Advances in Regulatory Economics series
Edited by Michael A. Crew and Timothy J. J. Brennan
Chapter 18: Peer-to-peer digital commerce: implications and opportunities for the US Postal Service and other posts
The increasing adoption of digital channels for communication and commerce has forced postal operators (POs) around the world to explore ways to remain relevant and profitable. While this technological revolution has disrupted the markets for some traditional mailing services, it also presents an opportunity for POs. In fulfilling its role as a facilitator of communication and commerce and promoting secure messaging between sender and receiver, the United States Postal Service (USPS) can expand both physical and digital services to benefit commerce and encourage innovation.
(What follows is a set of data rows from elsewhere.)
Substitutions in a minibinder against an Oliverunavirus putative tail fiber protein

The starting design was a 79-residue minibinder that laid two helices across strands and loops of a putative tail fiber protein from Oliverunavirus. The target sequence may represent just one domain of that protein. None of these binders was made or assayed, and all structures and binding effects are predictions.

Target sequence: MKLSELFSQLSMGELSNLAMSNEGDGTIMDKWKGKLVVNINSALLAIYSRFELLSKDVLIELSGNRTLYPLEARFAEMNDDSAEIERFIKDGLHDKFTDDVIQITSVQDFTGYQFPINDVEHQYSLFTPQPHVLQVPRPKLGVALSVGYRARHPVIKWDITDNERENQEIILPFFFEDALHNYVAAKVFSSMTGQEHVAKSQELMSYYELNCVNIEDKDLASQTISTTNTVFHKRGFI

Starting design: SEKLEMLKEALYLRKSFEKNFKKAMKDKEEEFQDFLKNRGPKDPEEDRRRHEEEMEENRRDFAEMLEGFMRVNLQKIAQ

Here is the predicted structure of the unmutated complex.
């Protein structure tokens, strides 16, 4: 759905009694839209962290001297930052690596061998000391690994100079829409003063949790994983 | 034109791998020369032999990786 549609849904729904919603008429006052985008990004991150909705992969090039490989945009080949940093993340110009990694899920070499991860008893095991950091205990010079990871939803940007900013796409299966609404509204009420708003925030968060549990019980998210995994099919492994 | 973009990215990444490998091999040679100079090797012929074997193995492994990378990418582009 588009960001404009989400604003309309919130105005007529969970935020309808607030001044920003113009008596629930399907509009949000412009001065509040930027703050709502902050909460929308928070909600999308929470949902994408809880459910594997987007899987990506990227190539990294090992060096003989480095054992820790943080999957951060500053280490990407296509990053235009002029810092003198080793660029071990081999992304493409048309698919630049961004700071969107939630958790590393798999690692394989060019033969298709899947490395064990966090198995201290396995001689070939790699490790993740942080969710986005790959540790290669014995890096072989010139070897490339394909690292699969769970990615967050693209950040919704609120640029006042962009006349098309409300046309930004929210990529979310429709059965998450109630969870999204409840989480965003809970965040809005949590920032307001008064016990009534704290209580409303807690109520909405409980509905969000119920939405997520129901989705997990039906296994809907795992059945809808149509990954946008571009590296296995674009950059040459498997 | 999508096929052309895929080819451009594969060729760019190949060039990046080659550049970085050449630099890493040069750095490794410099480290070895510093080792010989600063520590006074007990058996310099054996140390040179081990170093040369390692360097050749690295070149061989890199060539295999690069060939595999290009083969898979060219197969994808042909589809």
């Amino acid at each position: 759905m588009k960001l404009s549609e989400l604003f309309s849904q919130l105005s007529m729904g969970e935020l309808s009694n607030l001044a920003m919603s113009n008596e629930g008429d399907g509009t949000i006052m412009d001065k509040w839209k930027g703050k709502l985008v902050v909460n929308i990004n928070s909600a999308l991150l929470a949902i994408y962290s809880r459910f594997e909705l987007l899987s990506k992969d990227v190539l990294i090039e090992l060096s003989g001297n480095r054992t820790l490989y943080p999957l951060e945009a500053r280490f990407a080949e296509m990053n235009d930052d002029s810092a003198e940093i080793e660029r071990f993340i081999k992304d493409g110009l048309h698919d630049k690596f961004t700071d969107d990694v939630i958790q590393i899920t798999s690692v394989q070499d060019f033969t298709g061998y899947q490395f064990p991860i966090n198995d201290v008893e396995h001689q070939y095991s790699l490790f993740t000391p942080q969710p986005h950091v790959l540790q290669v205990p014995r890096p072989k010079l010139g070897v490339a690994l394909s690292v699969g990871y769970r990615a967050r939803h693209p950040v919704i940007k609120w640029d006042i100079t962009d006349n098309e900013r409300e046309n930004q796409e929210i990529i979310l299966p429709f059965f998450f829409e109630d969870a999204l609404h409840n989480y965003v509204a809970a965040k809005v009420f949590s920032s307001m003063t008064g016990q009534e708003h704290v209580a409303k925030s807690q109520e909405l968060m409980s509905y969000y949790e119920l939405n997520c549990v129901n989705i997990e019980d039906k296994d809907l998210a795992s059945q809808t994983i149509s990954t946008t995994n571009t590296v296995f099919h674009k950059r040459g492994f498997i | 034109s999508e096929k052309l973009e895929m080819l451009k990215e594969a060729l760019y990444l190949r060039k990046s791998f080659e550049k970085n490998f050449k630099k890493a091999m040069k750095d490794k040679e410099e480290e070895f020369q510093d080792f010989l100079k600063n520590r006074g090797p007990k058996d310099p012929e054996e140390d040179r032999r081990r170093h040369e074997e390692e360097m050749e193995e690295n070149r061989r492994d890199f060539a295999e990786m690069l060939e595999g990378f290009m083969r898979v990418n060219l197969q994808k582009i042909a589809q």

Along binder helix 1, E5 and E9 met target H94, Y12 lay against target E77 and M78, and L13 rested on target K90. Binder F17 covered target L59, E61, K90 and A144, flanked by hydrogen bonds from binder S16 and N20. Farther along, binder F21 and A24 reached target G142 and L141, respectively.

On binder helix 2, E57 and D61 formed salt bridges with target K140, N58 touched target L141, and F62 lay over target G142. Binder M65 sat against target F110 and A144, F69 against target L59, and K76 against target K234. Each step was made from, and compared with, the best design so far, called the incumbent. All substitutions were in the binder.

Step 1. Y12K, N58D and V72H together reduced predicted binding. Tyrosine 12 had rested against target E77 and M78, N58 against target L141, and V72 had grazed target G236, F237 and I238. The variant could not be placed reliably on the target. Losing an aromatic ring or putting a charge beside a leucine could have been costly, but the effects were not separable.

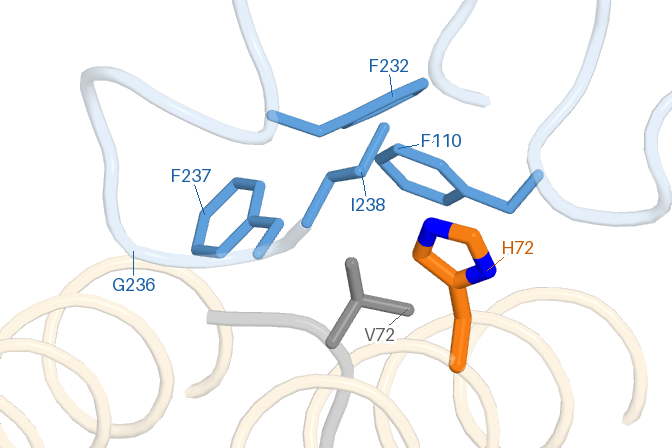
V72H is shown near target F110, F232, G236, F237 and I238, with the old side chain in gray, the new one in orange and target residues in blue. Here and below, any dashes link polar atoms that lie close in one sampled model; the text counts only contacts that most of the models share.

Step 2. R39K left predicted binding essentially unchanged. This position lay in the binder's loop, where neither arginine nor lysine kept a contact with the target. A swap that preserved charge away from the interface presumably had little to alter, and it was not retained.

Retail e-commerce in the US is growing rapidly, as increasing numbers of individuals and households are finding and ordering goods and services on the Internet or via a mobile device. US retail e-commerce revenues were estimated by Forrester Research at $200 billion in 2011, with growth projected at 60 percent through 2016 (Mulpuru, 2012). Other third-party analysts (Comscore, 2012; Gartner, 2012, 2013) have similar or more aggressive projections. A subsegment of retail e-commerce, digital peer-to-peer (P2P) commerce, allows individuals to trade with each other in a ëvirtual bazaarí. P2P commerce requires trust among the parties involved, yet buyers and sellers are likely unknown to each other. Market participants, including buyers, sellers, and facilitators, face the challenges of balancing financial costs, convenience, privacy, and potentially their own financial and physical safety. P2P commerce offers new opportunities for efficient economic growth, both for the USPS and potentially for other outside entities. Many postal services are already used in P2P markets.